(Saved entries)
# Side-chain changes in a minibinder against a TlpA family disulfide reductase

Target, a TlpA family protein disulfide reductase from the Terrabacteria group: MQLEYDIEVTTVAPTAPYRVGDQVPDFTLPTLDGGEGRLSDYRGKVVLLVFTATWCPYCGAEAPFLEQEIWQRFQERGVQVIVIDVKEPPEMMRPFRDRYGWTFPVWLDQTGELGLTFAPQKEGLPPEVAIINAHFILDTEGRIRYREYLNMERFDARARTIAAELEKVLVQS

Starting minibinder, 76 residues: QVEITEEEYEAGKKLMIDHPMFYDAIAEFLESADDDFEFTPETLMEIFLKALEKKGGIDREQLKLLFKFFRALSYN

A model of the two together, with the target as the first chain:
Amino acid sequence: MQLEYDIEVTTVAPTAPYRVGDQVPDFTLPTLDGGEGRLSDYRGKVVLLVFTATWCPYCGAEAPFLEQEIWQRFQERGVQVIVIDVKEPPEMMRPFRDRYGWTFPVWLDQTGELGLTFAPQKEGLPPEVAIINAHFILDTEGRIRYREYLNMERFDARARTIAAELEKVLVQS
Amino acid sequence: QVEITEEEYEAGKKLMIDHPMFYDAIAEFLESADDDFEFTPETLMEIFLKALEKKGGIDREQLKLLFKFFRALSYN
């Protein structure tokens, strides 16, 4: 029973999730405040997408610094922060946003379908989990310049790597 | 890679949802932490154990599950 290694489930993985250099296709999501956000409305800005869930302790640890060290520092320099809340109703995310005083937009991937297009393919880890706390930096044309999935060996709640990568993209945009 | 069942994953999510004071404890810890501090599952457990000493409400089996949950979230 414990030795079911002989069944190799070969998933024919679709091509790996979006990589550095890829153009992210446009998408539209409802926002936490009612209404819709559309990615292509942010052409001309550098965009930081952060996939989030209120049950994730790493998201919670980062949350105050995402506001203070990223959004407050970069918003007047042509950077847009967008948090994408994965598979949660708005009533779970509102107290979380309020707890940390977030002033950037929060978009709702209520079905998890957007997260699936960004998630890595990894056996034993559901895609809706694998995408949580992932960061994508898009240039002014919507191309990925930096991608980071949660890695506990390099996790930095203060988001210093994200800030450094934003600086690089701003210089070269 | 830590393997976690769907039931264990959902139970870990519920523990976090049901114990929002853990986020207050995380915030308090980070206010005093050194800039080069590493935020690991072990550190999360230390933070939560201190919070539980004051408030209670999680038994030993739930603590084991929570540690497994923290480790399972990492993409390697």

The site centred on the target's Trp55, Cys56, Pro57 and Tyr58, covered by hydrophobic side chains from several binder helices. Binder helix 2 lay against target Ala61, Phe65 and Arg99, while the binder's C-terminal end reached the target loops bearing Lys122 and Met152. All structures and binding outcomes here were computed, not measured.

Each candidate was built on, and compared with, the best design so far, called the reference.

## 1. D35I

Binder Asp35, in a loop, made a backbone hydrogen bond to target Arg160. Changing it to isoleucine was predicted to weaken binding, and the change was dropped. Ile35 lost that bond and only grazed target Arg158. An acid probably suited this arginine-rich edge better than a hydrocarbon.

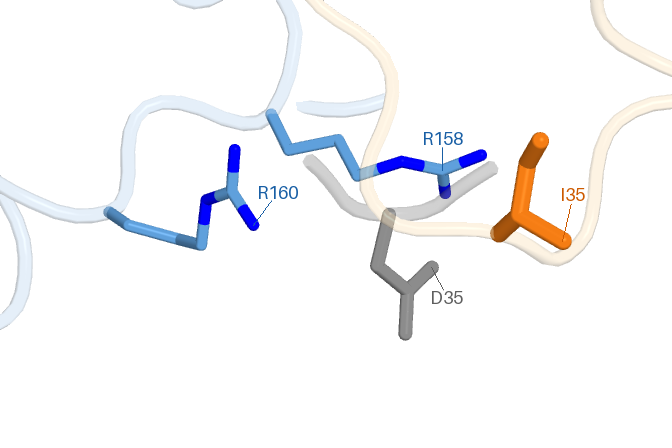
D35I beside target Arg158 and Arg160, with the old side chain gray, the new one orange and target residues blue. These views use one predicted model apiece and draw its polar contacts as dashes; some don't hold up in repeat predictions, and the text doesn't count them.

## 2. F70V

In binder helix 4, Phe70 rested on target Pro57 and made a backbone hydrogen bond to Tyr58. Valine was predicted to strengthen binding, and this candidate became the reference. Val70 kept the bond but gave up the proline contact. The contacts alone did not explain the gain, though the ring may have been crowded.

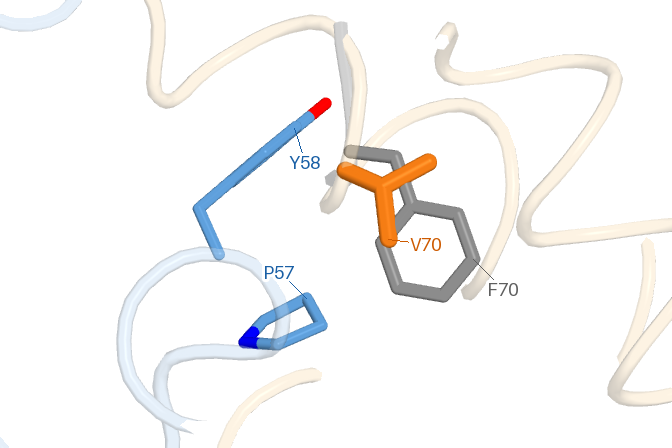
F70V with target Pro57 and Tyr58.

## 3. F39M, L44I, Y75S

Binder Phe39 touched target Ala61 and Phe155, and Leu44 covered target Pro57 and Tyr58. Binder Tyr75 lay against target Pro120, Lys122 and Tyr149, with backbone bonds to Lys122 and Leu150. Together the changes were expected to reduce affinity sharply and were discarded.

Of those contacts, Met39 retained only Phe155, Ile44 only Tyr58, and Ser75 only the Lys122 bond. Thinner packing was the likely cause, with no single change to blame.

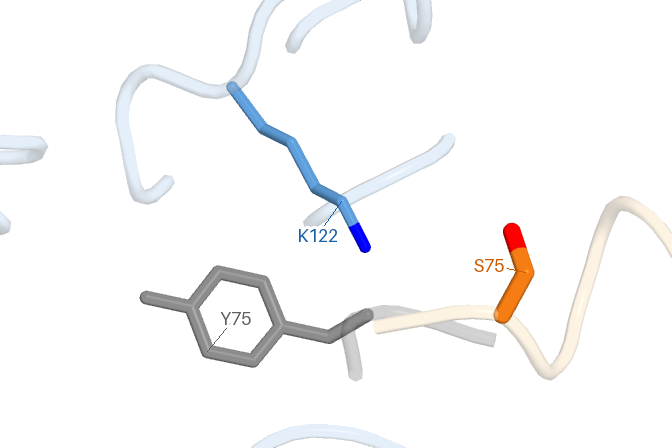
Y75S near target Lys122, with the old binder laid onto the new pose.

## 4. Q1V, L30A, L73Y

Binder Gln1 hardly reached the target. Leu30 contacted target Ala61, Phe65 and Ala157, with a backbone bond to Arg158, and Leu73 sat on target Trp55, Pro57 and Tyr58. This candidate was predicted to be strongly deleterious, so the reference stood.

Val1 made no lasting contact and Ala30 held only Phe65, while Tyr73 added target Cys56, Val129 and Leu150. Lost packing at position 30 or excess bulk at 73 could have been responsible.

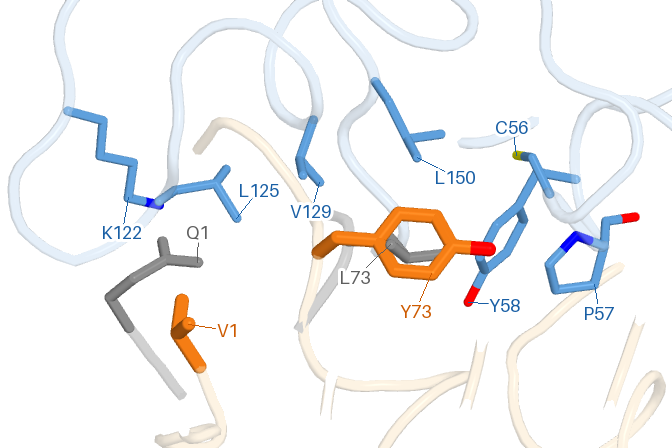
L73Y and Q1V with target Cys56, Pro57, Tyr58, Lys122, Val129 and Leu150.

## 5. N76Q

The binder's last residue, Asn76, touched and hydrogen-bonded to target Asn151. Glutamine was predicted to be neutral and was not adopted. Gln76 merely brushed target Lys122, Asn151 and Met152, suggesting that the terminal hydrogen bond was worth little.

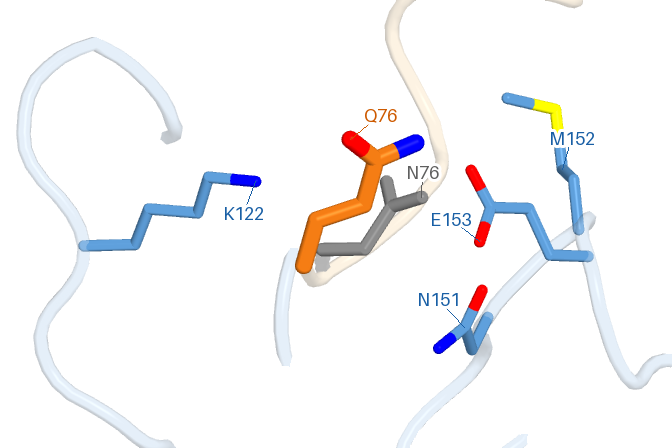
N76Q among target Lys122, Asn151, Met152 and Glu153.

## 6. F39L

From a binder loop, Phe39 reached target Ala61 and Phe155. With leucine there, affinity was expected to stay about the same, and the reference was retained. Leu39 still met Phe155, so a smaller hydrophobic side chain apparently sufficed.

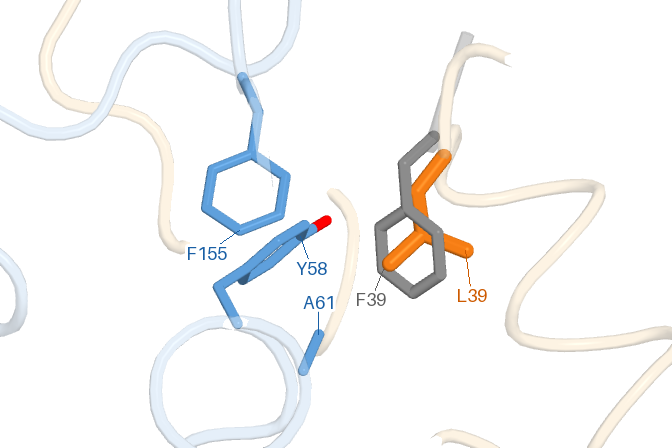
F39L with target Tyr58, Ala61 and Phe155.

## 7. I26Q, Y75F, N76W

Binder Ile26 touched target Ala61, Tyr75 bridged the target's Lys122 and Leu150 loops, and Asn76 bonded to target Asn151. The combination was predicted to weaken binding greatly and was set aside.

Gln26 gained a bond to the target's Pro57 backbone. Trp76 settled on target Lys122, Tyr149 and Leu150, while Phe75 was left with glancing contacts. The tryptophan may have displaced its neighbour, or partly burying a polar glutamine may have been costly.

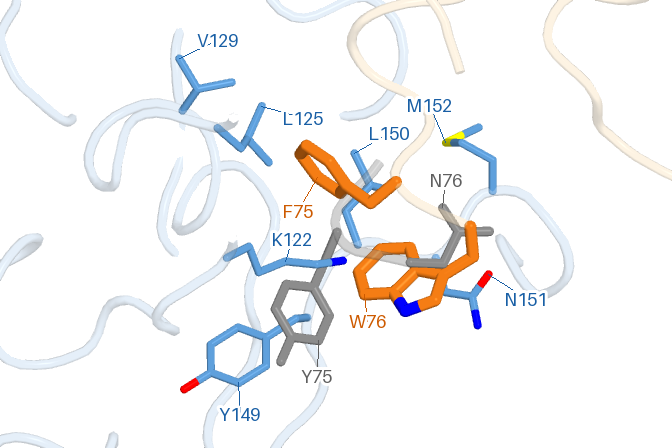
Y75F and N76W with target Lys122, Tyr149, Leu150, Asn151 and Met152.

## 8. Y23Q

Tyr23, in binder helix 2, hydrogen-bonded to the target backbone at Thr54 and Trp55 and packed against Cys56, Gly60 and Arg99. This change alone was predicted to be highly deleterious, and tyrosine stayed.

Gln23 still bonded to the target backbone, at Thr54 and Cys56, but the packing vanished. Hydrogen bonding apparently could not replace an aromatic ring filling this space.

Work to complete
Output only the lines that run from the line containing "N76Q among target" to the last line of the data, exactly as they stand and without pictures.

Answer below
N76Q among target Lys122, Asn151, Met152 and Glu153.

## 6. F39L

From a binder loop, Phe39 reached target Ala61 and Phe155. With leucine there, affinity was expected to stay about the same, and the reference was retained. Leu39 still met Phe155, so a smaller hydrophobic side chain apparently sufficed.

F39L with target Tyr58, Ala61 and Phe155.

## 7. I26Q, Y75F, N76W

Binder Ile26 touched target Ala61, Tyr75 bridged the target's Lys122 and Leu150 loops, and Asn76 bonded to target Asn151. The combination was predicted to weaken binding greatly and was set aside.

Gln26 gained a bond to the target's Pro57 backbone. Trp76 settled on target Lys122, Tyr149 and Leu150, while Phe75 was left with glancing contacts. The tryptophan may have displaced its neighbour, or partly burying a polar glutamine may have been costly.

Y75F and N76W with target Lys122, Tyr149, Leu150, Asn151 and Met152.

## 8. Y23Q

Tyr23, in binder helix 2, hydrogen-bonded to the target backbone at Thr54 and Trp55 and packed against Cys56, Gly60 and Arg99. This change alone was predicted to be highly deleterious, and tyrosine stayed.

Gln23 still bonded to the target backbone, at Thr54 and Cys56, but the packing vanished. Hydrogen bonding apparently could not replace an aromatic ring filling this space.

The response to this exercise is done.